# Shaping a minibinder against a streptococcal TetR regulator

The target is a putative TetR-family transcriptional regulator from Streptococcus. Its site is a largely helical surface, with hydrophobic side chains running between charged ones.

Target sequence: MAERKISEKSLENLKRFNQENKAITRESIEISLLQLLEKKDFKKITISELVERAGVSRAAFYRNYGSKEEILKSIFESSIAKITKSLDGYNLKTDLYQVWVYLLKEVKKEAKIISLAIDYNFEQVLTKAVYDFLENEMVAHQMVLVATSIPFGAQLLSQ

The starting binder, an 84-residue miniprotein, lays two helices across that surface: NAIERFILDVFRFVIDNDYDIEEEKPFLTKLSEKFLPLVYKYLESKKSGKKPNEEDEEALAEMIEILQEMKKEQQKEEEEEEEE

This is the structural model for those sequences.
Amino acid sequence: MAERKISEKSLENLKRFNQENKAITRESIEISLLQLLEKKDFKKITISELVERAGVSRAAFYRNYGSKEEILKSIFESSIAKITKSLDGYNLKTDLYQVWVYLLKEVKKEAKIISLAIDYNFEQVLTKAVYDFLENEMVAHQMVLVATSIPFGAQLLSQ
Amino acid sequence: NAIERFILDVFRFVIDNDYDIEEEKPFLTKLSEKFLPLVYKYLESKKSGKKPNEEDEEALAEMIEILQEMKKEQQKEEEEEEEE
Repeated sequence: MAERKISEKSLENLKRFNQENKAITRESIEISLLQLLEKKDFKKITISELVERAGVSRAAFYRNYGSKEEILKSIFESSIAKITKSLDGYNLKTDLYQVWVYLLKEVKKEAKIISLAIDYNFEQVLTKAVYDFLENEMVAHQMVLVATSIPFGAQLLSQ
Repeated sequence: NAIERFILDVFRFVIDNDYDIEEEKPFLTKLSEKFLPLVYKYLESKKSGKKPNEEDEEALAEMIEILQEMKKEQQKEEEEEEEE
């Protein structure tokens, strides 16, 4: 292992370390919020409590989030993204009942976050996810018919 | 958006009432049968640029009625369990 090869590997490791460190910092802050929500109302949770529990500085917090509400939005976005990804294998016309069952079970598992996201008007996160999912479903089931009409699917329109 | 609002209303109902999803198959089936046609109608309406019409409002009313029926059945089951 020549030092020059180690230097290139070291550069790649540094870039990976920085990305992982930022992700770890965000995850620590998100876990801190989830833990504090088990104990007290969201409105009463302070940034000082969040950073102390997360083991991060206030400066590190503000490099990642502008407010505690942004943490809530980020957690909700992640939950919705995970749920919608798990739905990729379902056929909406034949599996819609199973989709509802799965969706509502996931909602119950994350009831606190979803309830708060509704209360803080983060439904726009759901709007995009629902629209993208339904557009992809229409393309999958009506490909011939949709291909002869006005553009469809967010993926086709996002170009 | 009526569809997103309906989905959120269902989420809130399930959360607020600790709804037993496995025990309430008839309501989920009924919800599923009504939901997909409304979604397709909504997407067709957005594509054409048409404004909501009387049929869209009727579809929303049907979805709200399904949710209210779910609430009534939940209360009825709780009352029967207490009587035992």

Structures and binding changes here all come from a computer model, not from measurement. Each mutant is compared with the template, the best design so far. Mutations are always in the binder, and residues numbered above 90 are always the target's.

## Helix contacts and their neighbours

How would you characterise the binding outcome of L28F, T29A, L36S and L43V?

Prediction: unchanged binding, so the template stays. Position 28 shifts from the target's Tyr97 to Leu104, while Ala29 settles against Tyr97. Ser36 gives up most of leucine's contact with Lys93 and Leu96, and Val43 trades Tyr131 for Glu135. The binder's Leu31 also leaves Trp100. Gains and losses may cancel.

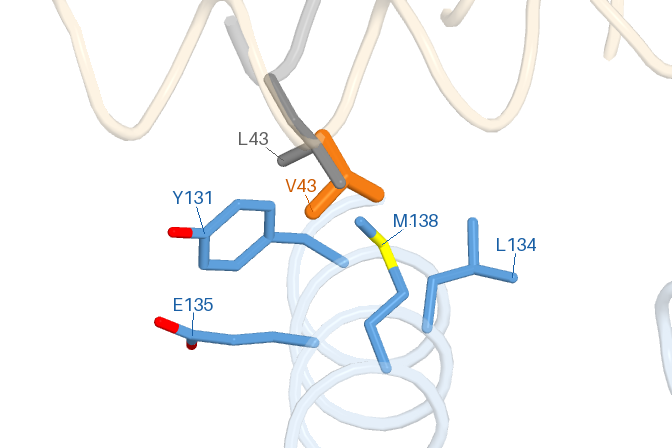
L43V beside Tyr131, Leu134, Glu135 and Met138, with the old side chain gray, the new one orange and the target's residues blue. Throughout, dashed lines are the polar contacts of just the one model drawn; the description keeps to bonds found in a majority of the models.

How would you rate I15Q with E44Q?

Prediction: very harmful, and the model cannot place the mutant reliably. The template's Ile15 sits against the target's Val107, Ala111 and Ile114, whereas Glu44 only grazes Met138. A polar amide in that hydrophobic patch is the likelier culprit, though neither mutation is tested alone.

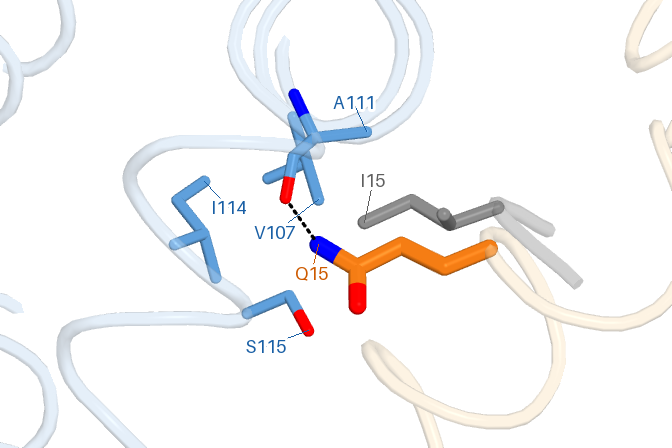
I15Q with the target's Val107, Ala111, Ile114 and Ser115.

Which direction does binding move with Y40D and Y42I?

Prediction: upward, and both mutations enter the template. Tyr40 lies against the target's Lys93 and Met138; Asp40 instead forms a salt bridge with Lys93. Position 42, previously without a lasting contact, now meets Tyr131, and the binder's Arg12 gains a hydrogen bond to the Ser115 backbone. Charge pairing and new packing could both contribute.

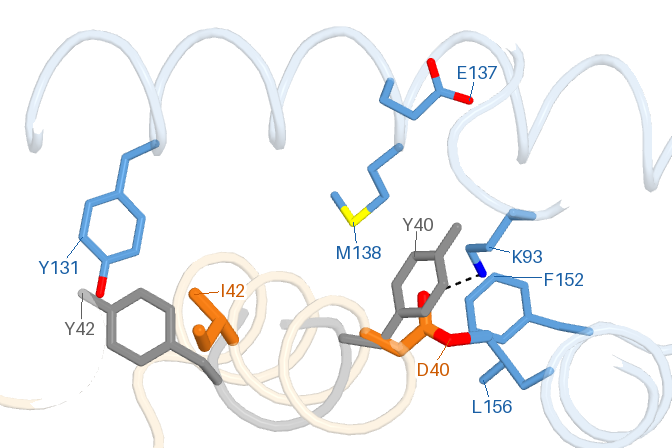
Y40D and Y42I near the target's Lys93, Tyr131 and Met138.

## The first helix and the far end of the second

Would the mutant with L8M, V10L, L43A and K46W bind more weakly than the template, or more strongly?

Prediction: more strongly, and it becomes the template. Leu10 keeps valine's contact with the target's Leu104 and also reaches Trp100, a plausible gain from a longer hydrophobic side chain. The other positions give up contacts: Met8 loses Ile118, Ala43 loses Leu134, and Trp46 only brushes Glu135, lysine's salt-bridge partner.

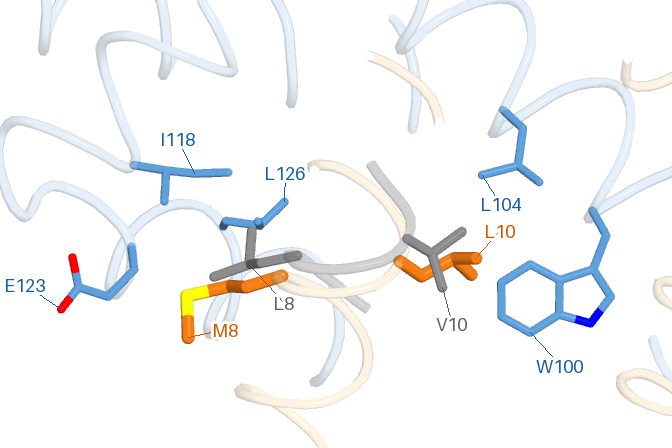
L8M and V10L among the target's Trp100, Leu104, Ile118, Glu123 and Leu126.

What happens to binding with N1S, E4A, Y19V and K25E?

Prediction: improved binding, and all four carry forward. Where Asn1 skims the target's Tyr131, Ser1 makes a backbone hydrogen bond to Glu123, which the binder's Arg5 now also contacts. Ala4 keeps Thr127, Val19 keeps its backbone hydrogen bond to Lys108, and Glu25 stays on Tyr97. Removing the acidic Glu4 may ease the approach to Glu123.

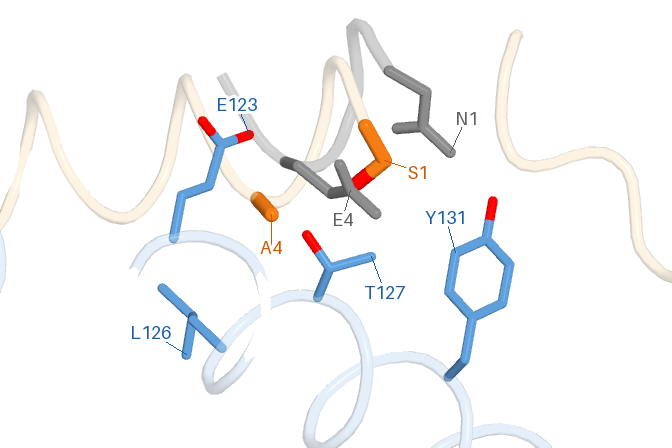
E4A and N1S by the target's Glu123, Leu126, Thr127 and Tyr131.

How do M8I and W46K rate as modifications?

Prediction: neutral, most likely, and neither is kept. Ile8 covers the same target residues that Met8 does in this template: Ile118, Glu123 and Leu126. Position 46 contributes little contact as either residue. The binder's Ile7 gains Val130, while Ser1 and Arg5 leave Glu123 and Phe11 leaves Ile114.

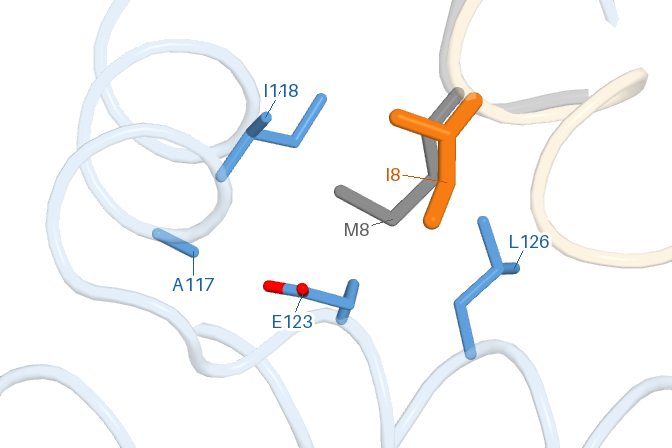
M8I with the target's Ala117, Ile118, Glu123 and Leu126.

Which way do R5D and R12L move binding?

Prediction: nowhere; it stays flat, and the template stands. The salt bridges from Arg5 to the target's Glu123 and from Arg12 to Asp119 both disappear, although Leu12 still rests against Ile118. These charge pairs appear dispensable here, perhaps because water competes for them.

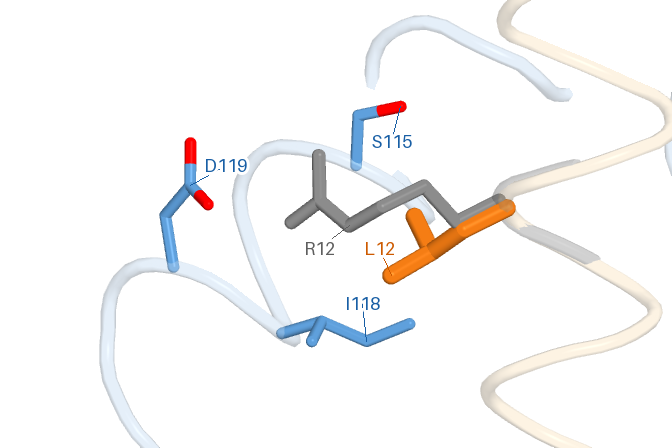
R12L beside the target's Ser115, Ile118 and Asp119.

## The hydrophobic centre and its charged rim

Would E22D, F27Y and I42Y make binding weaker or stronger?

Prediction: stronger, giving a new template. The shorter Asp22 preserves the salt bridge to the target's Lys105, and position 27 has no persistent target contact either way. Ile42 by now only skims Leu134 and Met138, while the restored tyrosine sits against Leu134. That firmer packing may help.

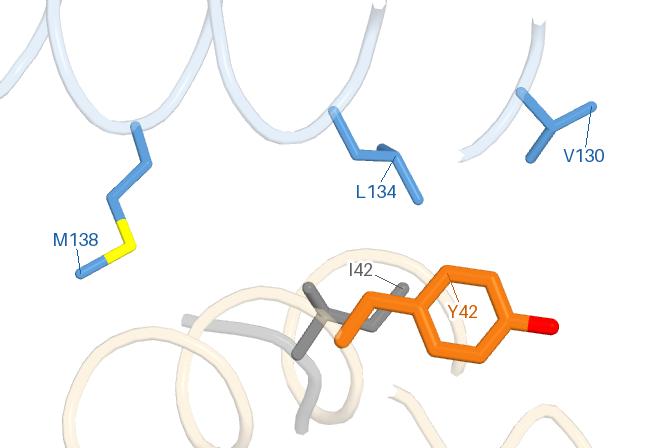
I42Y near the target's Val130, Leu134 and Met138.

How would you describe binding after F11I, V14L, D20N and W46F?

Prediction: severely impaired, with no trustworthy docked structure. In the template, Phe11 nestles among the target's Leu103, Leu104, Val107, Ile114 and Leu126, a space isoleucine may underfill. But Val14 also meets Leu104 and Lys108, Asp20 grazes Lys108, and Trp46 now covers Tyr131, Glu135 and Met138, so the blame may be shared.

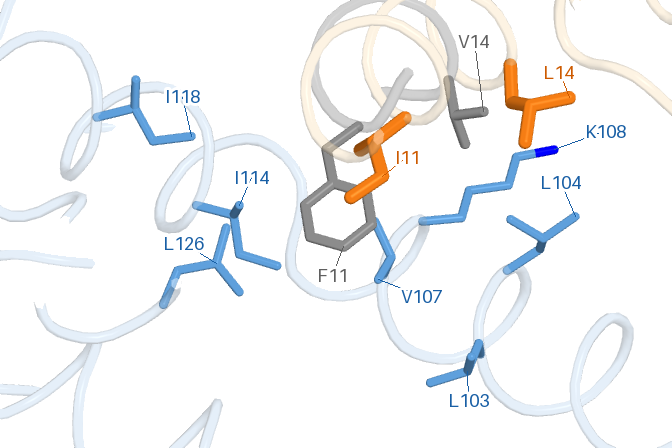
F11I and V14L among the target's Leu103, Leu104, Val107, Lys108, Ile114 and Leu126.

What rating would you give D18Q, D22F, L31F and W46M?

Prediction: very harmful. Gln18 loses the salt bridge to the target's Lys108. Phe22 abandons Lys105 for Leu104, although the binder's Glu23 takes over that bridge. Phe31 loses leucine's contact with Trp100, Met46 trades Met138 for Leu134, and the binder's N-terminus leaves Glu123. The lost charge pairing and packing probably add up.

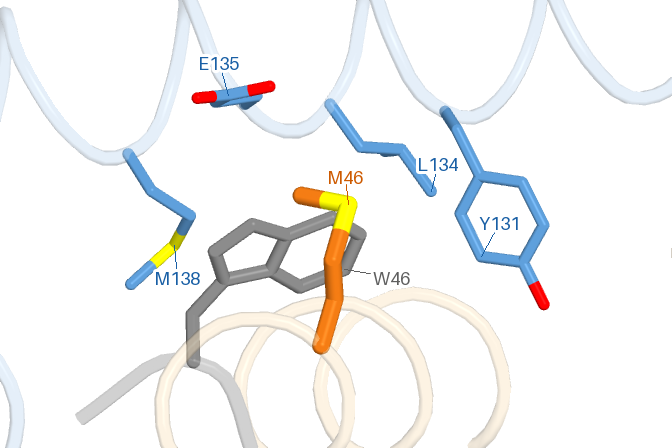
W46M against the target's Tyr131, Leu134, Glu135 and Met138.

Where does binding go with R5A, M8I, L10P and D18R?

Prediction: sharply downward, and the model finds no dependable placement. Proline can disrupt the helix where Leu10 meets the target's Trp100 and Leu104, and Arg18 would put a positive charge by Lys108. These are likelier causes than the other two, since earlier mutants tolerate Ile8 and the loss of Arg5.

━━━━━━━━━━━━━━━━━━━━━━━━━━━━━━

*What you need to do*. Produce an exact reproduction of the listing above, limited to the lines starting at the line with "Prediction: more strongly, and" and ending at the line with "Prediction: improved binding, and", both kept, with every picture left out.

*Task response*.
Prediction: more strongly, and it becomes the template. Leu10 keeps valine's contact with the target's Leu104 and also reaches Trp100, a plausible gain from a longer hydrophobic side chain. The other positions give up contacts: Met8 loses Ile118, Ala43 loses Leu134, and Trp46 only brushes Glu135, lysine's salt-bridge partner.

L8M and V10L among the target's Trp100, Leu104, Ile118, Glu123 and Leu126.

What happens to binding with N1S, E4A, Y19V and K25E?

Prediction: improved binding, and all four carry forward. Where Asn1 skims the target's Tyr131, Ser1 makes a backbone hydrogen bond to Glu123, which the binder's Arg5 now also contacts. Ala4 keeps Thr127, Val19 keeps its backbone hydrogen bond to Lys108, and Glu25 stays on Tyr97. Removing the acidic Glu4 may ease the approach to Glu123.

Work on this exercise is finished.